Getting carded is cause for celebration- We ignore when the clerk says he has to ID everyone and cherish this moment.
Your favorite childhood toys are more popular than ever ... and they're terrible - My Little Ponies and Easy-Bake Ovens are still around and they’re not as cool as the ones we had growing up.
You have no idea where to shop for clothes- We feel like kids in stores like J.Jill, but the name Forever 21 is just a lie.
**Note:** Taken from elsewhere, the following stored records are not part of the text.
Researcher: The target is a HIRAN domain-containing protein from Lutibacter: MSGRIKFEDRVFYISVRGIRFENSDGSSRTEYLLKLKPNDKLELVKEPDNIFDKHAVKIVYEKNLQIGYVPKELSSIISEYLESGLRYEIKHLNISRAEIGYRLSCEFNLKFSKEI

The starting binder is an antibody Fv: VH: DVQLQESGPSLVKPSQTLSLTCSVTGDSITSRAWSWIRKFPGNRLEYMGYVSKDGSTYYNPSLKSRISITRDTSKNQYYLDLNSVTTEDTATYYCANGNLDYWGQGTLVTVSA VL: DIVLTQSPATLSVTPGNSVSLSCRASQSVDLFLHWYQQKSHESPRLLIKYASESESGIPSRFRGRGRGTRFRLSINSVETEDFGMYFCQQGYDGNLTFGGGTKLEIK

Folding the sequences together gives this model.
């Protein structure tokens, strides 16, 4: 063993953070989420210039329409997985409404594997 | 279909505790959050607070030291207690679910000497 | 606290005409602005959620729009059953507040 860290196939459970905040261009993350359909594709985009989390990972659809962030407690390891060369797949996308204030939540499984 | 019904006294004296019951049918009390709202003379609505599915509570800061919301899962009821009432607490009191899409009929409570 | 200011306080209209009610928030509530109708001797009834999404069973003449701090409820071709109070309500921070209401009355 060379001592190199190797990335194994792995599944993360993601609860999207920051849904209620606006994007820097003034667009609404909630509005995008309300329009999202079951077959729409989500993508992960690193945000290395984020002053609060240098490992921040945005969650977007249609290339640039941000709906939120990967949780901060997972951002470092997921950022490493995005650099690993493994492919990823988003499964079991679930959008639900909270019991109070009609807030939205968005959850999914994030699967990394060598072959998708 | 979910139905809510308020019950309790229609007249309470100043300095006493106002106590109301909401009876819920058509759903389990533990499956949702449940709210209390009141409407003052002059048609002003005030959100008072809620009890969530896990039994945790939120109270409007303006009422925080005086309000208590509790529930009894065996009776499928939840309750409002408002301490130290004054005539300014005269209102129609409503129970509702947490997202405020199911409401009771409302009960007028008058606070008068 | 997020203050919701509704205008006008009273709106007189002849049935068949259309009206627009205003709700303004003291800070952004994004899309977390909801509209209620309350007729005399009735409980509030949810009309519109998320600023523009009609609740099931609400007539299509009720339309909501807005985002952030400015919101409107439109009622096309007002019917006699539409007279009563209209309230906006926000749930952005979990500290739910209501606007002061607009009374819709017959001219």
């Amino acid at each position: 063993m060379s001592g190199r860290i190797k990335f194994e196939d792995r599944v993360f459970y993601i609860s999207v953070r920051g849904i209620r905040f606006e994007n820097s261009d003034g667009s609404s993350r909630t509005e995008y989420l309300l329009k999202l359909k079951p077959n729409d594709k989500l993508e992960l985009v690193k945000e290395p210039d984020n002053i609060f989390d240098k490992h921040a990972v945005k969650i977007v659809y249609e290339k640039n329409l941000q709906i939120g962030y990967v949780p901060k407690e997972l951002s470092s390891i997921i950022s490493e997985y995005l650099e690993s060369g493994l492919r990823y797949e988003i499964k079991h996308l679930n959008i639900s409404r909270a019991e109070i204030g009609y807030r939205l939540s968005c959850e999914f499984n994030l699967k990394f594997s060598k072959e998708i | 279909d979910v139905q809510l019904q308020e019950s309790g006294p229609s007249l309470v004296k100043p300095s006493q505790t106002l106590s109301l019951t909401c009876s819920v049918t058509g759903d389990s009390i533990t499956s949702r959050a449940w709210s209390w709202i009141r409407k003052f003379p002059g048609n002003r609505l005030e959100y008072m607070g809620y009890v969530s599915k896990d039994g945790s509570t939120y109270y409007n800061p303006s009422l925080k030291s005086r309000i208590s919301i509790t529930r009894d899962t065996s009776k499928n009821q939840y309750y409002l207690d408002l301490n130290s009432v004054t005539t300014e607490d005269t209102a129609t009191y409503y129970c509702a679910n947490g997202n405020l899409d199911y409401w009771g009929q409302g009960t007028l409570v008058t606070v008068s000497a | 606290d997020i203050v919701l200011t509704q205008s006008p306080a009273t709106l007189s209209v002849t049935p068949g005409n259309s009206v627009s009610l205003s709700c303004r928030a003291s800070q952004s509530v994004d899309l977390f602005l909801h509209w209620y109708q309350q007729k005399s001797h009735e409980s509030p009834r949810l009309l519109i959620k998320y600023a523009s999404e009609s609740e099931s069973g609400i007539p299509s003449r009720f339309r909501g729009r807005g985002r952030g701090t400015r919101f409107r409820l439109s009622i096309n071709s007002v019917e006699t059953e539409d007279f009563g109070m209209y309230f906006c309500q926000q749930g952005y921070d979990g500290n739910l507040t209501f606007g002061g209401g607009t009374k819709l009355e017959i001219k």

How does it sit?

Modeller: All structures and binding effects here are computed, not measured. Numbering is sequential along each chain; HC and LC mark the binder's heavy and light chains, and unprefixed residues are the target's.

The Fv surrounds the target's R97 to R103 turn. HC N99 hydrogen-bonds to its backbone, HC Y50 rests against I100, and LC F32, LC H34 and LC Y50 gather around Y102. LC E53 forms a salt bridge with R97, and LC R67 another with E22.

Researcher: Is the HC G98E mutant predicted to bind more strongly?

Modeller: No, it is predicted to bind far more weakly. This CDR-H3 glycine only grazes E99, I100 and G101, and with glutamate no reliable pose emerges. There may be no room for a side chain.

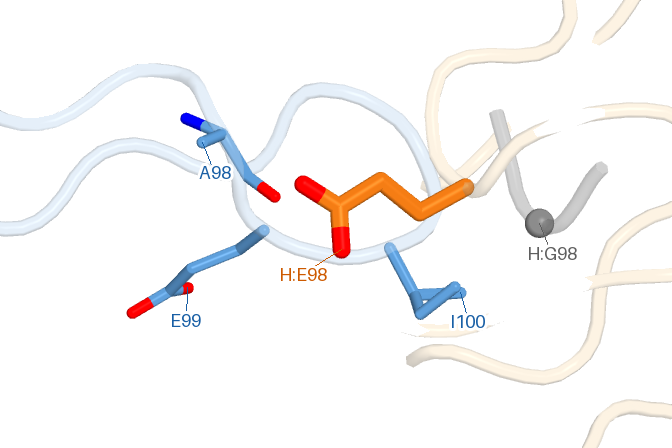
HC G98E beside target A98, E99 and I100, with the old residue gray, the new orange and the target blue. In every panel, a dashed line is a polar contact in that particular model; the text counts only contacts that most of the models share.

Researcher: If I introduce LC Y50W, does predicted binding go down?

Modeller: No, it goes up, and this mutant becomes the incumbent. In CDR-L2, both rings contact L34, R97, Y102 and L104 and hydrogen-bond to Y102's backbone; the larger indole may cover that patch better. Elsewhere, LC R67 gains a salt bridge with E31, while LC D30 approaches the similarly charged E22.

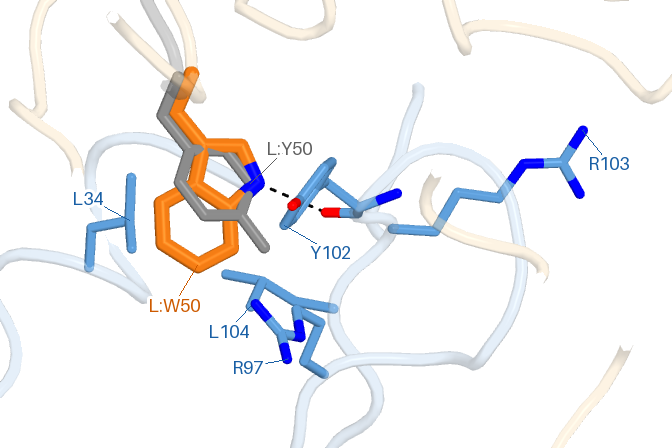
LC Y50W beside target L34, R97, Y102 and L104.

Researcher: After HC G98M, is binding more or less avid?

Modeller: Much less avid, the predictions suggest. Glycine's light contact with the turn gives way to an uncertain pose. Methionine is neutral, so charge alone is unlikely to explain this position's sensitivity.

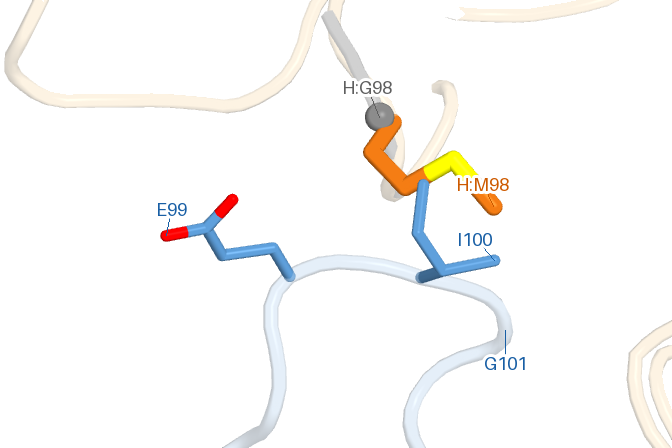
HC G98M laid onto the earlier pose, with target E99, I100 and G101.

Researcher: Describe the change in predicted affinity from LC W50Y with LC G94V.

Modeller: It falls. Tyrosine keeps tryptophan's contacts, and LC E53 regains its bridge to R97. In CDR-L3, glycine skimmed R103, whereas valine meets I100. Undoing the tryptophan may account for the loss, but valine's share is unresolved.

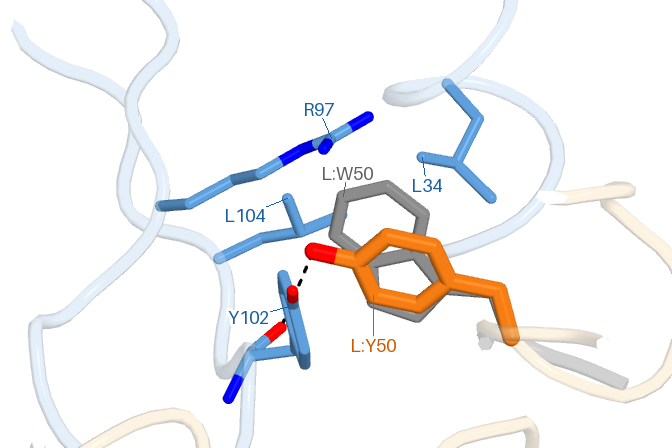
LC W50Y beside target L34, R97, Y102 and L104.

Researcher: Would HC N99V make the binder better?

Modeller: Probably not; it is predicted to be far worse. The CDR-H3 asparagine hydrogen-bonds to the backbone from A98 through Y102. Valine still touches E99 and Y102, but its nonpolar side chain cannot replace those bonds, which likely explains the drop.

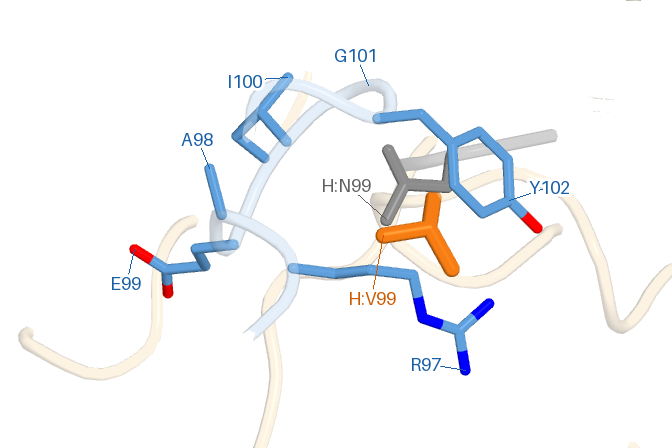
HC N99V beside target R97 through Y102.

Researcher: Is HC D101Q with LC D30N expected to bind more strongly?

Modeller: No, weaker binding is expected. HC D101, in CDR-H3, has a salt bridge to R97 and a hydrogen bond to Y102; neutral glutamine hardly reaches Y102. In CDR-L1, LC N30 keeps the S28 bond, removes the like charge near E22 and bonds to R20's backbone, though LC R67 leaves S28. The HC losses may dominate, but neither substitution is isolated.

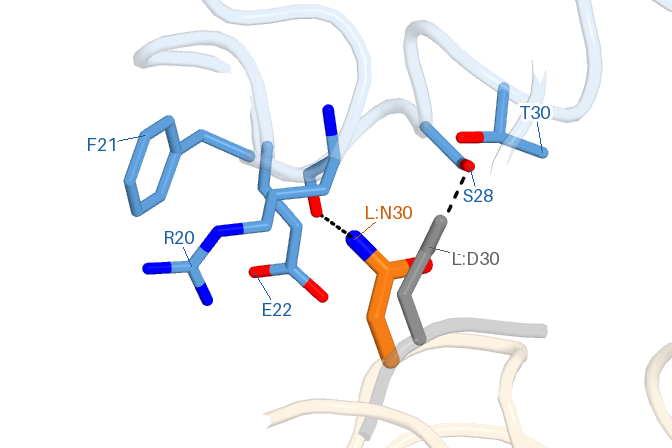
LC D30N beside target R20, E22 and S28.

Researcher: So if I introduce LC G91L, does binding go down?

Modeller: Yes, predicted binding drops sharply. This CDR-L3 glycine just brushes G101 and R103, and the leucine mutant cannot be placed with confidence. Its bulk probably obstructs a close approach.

Thank God for leggings!
Most of your social events include hyper preschoolers and goodie bags - These days going out to a party that starts at 10 means in the morning.
Hello, random aches and pains- Bending over and sleeping wrong can now leave us in a world of hurt.
You worry about pimples and wrinkles at the same time - We’ll take all the creams and serums, thanks very much.
You have zero bladder control- Maybe it was having kids that destroyed our bladders. Or maybe it’s all the coffee we drink because of the child-induced sleep deprivation.
Your kid's favorite foods might turn against you - You used to love Taco Tuesday too, but now it gives you heartburn in the middle of the night.
Younger moms will ask you for parenting advice- So don’t freak them out by telling them that you’re parenting by the seat of your pants, too.